**ENTRIES SHOWN**
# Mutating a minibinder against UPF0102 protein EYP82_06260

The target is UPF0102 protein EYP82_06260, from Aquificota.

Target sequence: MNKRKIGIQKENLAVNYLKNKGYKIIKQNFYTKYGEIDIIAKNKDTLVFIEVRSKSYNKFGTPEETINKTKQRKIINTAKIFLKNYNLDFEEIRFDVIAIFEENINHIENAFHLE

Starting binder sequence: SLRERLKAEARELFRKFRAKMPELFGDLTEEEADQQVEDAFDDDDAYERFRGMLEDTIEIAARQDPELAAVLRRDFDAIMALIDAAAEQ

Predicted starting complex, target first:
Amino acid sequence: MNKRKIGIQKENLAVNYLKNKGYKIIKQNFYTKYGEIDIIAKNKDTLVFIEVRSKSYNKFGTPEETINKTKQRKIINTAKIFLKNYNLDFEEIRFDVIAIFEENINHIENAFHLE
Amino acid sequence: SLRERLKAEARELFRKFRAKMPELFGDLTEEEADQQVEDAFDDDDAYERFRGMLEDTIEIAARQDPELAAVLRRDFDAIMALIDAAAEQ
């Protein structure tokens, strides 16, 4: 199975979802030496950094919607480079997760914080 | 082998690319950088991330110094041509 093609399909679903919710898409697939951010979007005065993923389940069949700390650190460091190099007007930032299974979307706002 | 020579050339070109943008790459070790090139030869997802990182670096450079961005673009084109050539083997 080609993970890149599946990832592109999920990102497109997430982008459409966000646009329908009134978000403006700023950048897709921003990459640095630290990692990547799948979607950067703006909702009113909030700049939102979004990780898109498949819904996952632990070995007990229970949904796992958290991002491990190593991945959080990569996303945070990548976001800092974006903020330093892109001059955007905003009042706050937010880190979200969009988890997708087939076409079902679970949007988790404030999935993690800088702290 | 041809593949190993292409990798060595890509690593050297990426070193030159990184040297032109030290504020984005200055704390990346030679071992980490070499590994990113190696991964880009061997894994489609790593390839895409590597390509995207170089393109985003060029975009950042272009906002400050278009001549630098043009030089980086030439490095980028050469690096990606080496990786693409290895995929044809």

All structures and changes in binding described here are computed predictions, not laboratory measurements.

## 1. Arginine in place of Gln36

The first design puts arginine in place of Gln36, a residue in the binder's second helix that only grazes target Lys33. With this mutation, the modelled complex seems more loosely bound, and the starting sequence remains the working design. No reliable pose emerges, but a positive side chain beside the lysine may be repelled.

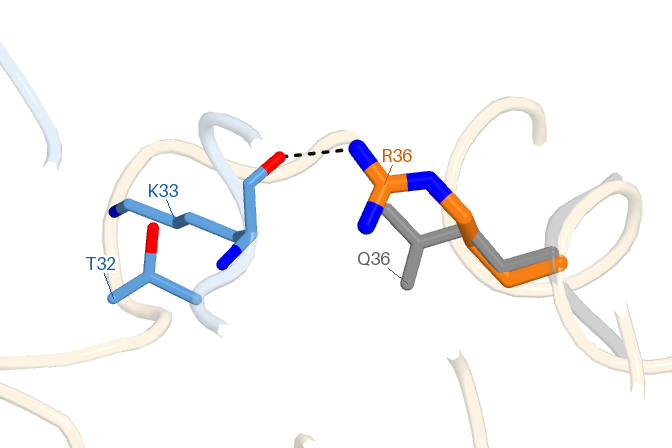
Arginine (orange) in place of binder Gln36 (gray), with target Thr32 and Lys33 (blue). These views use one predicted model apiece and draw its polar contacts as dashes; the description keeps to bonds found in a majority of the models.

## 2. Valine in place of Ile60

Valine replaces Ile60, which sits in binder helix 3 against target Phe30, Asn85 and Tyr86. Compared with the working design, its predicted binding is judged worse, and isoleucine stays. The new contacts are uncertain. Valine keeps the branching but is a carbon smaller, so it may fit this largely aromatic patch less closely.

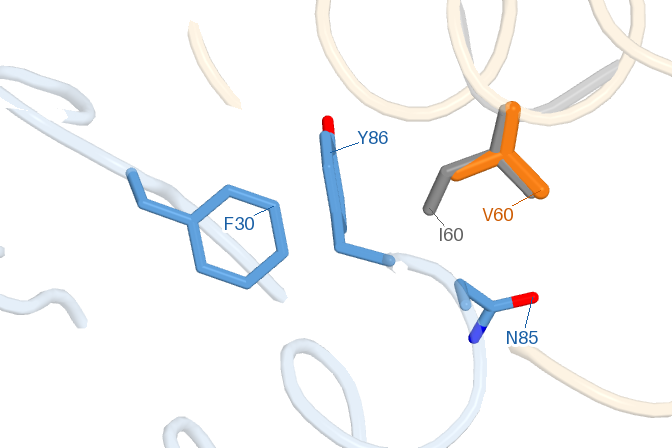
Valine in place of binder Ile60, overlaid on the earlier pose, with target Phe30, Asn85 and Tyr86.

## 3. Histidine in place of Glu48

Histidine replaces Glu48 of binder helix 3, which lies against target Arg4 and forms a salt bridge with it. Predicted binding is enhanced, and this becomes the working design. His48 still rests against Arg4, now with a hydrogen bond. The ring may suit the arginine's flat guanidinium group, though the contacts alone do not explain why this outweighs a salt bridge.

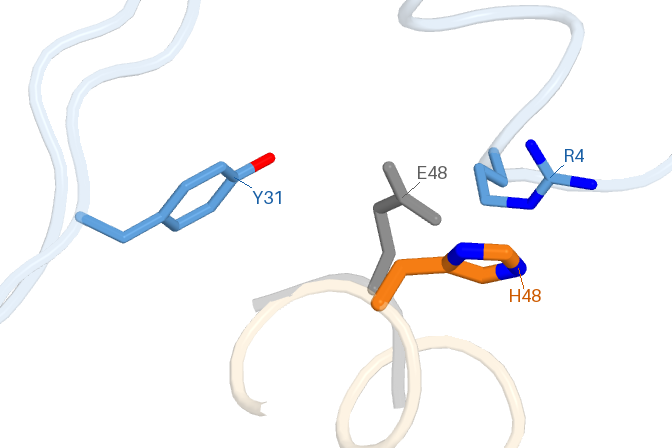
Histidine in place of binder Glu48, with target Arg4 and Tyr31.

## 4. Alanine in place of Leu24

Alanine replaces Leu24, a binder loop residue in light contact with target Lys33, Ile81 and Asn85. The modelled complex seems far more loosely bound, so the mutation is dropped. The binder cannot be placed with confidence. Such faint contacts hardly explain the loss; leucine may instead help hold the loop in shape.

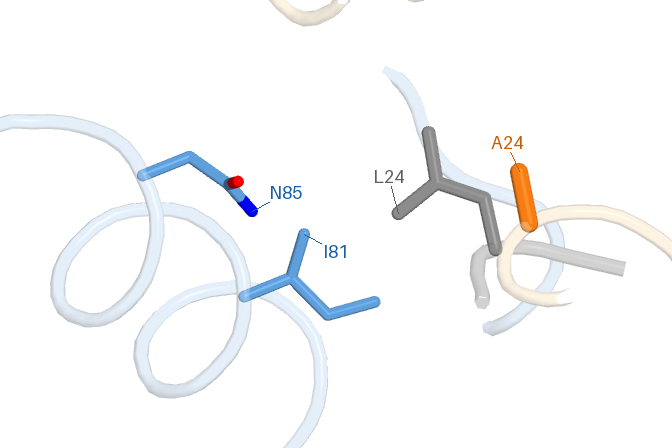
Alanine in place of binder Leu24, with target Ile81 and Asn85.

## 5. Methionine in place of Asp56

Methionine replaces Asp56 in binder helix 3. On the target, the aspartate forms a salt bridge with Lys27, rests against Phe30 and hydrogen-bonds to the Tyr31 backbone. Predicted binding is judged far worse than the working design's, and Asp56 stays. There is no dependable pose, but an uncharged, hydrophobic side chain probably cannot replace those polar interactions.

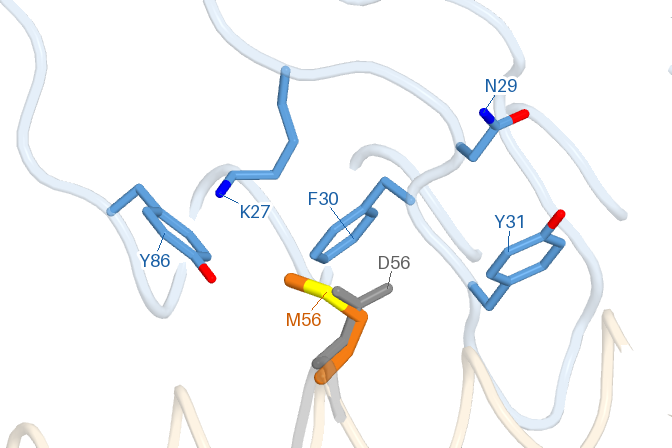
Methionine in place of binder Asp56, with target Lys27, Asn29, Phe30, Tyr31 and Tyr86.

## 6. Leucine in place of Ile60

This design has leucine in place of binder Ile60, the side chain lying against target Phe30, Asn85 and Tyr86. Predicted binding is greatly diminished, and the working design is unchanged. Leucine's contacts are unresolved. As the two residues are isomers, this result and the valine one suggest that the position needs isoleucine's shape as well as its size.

**EXERCISE AIM**
Once the pictures are dropped, please print every remaining line of the material verbatim.

**ANSWER SPACE**
# Mutating a minibinder against UPF0102 protein EYP82_06260

The target is UPF0102 protein EYP82_06260, from Aquificota.

Target sequence: MNKRKIGIQKENLAVNYLKNKGYKIIKQNFYTKYGEIDIIAKNKDTLVFIEVRSKSYNKFGTPEETINKTKQRKIINTAKIFLKNYNLDFEEIRFDVIAIFEENINHIENAFHLE

Starting binder sequence: SLRERLKAEARELFRKFRAKMPELFGDLTEEEADQQVEDAFDDDDAYERFRGMLEDTIEIAARQDPELAAVLRRDFDAIMALIDAAAEQ

Predicted starting complex, target first:
Amino acid sequence: MNKRKIGIQKENLAVNYLKNKGYKIIKQNFYTKYGEIDIIAKNKDTLVFIEVRSKSYNKFGTPEETINKTKQRKIINTAKIFLKNYNLDFEEIRFDVIAIFEENINHIENAFHLE
Amino acid sequence: SLRERLKAEARELFRKFRAKMPELFGDLTEEEADQQVEDAFDDDDAYERFRGMLEDTIEIAARQDPELAAVLRRDFDAIMALIDAAAEQ
């Protein structure tokens, strides 16, 4: 199975979802030496950094919607480079997760914080 | 082998690319950088991330110094041509 093609399909679903919710898409697939951010979007005065993923389940069949700390650190460091190099007007930032299974979307706002 | 020579050339070109943008790459070790090139030869997802990182670096450079961005673009084109050539083997 080609993970890149599946990832592109999920990102497109997430982008459409966000646009329908009134978000403006700023950048897709921003990459640095630290990692990547799948979607950067703006909702009113909030700049939102979004990780898109498949819904996952632990070995007990229970949904796992958290991002491990190593991945959080990569996303945070990548976001800092974006903020330093892109001059955007905003009042706050937010880190979200969009988890997708087939076409079902679970949007988790404030999935993690800088702290 | 041809593949190993292409990798060595890509690593050297990426070193030159990184040297032109030290504020984005200055704390990346030679071992980490070499590994990113190696991964880009061997894994489609790593390839895409590597390509995207170089393109985003060029975009950042272009906002400050278009001549630098043009030089980086030439490095980028050469690096990606080496990786693409290895995929044809």

All structures and changes in binding described here are computed predictions, not laboratory measurements.

## 1. Arginine in place of Gln36

The first design puts arginine in place of Gln36, a residue in the binder's second helix that only grazes target Lys33. With this mutation, the modelled complex seems more loosely bound, and the starting sequence remains the working design. No reliable pose emerges, but a positive side chain beside the lysine may be repelled.

Arginine (orange) in place of binder Gln36 (gray), with target Thr32 and Lys33 (blue). These views use one predicted model apiece and draw its polar contacts as dashes; the description keeps to bonds found in a majority of the models.

## 2. Valine in place of Ile60

Valine replaces Ile60, which sits in binder helix 3 against target Phe30, Asn85 and Tyr86. Compared with the working design, its predicted binding is judged worse, and isoleucine stays. The new contacts are uncertain. Valine keeps the branching but is a carbon smaller, so it may fit this largely aromatic patch less closely.

Valine in place of binder Ile60, overlaid on the earlier pose, with target Phe30, Asn85 and Tyr86.

## 3. Histidine in place of Glu48

Histidine replaces Glu48 of binder helix 3, which lies against target Arg4 and forms a salt bridge with it. Predicted binding is enhanced, and this becomes the working design. His48 still rests against Arg4, now with a hydrogen bond. The ring may suit the arginine's flat guanidinium group, though the contacts alone do not explain why this outweighs a salt bridge.

Histidine in place of binder Glu48, with target Arg4 and Tyr31.

## 4. Alanine in place of Leu24

Alanine replaces Leu24, a binder loop residue in light contact with target Lys33, Ile81 and Asn85. The modelled complex seems far more loosely bound, so the mutation is dropped. The binder cannot be placed with confidence. Such faint contacts hardly explain the loss; leucine may instead help hold the loop in shape.

Alanine in place of binder Leu24, with target Ile81 and Asn85.

## 5. Methionine in place of Asp56

Methionine replaces Asp56 in binder helix 3. On the target, the aspartate forms a salt bridge with Lys27, rests against Phe30 and hydrogen-bonds to the Tyr31 backbone. Predicted binding is judged far worse than the working design's, and Asp56 stays. There is no dependable pose, but an uncharged, hydrophobic side chain probably cannot replace those polar interactions.

Methionine in place of binder Asp56, with target Lys27, Asn29, Phe30, Tyr31 and Tyr86.

## 6. Leucine in place of Ile60

This design has leucine in place of binder Ile60, the side chain lying against target Phe30, Asn85 and Tyr86. Predicted binding is greatly diminished, and the working design is unchanged. Leucine's contacts are unresolved. As the two residues are isomers, this result and the valine one suggest that the position needs isoleucine's shape as well as its size.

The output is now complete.